General Manager of the Metropolitan Opera
- In office 1950–1972
- Preceded by: Edward Patrick Johnson
- Succeeded by: Göran Gentele

Personal details
- Born: Rudolf Franz Joseph Bing January 9, 1902 Vienna, Austro-Hungarian Empire (now Austria)
- Died: September 2, 1997 (aged 95) Yonkers, New York, U.S.
- Spouses: ; Nina Schelemskaya-Schlesnaya ​ ​(m. 1928; died 1983)​ ; Carroll Douglass ​ ​(m. 1987; ann. 1989)​
- Education: University of Vienna
- Occupation: Opera impresario

= Rudolf Bing =

Austrian-American opera impresario (1902–1997)
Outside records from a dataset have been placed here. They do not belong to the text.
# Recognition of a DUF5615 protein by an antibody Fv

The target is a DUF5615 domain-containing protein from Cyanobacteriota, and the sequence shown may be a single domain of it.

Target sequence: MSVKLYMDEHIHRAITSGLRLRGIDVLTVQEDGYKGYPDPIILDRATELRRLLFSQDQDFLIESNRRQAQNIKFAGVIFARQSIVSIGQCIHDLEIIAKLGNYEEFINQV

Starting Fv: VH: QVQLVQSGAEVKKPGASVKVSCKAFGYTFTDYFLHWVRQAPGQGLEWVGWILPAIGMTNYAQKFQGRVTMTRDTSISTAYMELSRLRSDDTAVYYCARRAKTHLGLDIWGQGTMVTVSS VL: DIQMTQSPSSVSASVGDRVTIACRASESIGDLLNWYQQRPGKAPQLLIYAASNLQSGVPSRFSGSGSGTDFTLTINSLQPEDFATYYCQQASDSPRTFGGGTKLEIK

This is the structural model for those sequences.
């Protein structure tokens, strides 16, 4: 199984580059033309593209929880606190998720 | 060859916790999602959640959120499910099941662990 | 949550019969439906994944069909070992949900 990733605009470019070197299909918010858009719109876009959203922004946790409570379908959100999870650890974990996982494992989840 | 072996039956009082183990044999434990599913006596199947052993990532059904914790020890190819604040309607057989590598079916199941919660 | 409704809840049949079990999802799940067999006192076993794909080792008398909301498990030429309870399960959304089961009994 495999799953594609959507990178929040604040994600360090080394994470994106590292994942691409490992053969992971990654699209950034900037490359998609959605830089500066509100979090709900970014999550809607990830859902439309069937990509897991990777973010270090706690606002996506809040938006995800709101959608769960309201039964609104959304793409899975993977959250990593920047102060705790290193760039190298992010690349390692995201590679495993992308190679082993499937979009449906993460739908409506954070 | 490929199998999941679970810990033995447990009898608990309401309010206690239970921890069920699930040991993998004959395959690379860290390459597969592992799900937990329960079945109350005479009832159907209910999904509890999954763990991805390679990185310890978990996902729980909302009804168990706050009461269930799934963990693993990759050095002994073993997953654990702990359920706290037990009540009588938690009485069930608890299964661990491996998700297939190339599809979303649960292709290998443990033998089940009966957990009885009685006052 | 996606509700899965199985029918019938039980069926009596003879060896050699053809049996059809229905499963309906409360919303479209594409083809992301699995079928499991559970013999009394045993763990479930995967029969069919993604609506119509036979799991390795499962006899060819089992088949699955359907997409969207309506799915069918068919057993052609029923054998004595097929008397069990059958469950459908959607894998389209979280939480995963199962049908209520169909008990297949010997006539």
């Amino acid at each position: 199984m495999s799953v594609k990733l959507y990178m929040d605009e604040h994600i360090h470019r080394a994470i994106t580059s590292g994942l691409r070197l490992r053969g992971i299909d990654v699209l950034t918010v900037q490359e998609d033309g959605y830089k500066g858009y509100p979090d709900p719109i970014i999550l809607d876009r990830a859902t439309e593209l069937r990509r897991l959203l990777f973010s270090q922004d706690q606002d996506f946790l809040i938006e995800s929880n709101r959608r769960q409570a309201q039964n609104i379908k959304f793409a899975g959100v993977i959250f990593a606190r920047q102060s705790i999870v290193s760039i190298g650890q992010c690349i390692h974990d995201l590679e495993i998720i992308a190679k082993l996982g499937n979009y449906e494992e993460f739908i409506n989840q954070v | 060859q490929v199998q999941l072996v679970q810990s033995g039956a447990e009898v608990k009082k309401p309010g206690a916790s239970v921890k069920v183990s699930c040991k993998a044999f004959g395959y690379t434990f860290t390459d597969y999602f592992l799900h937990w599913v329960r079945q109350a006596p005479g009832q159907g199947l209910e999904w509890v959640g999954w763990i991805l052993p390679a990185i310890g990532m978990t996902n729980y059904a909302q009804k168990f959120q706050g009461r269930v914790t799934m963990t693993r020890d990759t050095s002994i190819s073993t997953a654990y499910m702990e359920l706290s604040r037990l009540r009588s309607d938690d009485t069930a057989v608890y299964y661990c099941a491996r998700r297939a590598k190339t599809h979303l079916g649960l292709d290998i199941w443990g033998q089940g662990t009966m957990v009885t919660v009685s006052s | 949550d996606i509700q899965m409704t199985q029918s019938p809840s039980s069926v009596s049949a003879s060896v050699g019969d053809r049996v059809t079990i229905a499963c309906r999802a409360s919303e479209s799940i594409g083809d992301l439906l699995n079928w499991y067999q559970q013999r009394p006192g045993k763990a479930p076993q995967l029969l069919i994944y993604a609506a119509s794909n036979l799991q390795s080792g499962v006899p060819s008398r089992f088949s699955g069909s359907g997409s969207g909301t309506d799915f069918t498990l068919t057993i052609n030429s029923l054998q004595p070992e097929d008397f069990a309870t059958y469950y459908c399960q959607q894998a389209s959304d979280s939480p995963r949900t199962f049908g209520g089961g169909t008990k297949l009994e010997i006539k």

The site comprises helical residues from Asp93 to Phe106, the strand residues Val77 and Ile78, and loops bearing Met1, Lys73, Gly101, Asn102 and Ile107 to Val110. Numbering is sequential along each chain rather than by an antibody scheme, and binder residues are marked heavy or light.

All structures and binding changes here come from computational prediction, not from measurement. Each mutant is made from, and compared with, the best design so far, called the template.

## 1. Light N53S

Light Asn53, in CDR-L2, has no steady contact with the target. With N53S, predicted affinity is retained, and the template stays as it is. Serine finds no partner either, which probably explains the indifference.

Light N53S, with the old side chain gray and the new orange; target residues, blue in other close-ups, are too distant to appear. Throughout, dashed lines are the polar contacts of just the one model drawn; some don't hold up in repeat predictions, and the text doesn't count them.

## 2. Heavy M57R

Sir Rudolf Bing, KBE (January 9, 1902 – September 2, 1997) was an Austrian-born British opera impresario who worked in Germany, the United Kingdom and the United States, including as General Manager of the Metropolitan Opera in New York City from 1950 to 1972. He was naturalized as a British subject in 1946 and was knighted in 1971, although he spent decades living in the United States, where he died.

==Life and career==

===Early years===
Born Rudolf Franz Joseph Bing in Vienna, Austria-Hungary to a well-to-do Jewish family (his father was an industrialist). Bing was an apprentice to a bookseller at the prestigious Viennese shop of Gilhofer & Ranschburg before moving on to Hugo Heller, who also ran a theatrical and concert agency. He then studied music and art history at the University of Vienna. In 1927, he went to Berlin, Germany, and subsequently served as general manager of opera houses in that city and in Darmstadt.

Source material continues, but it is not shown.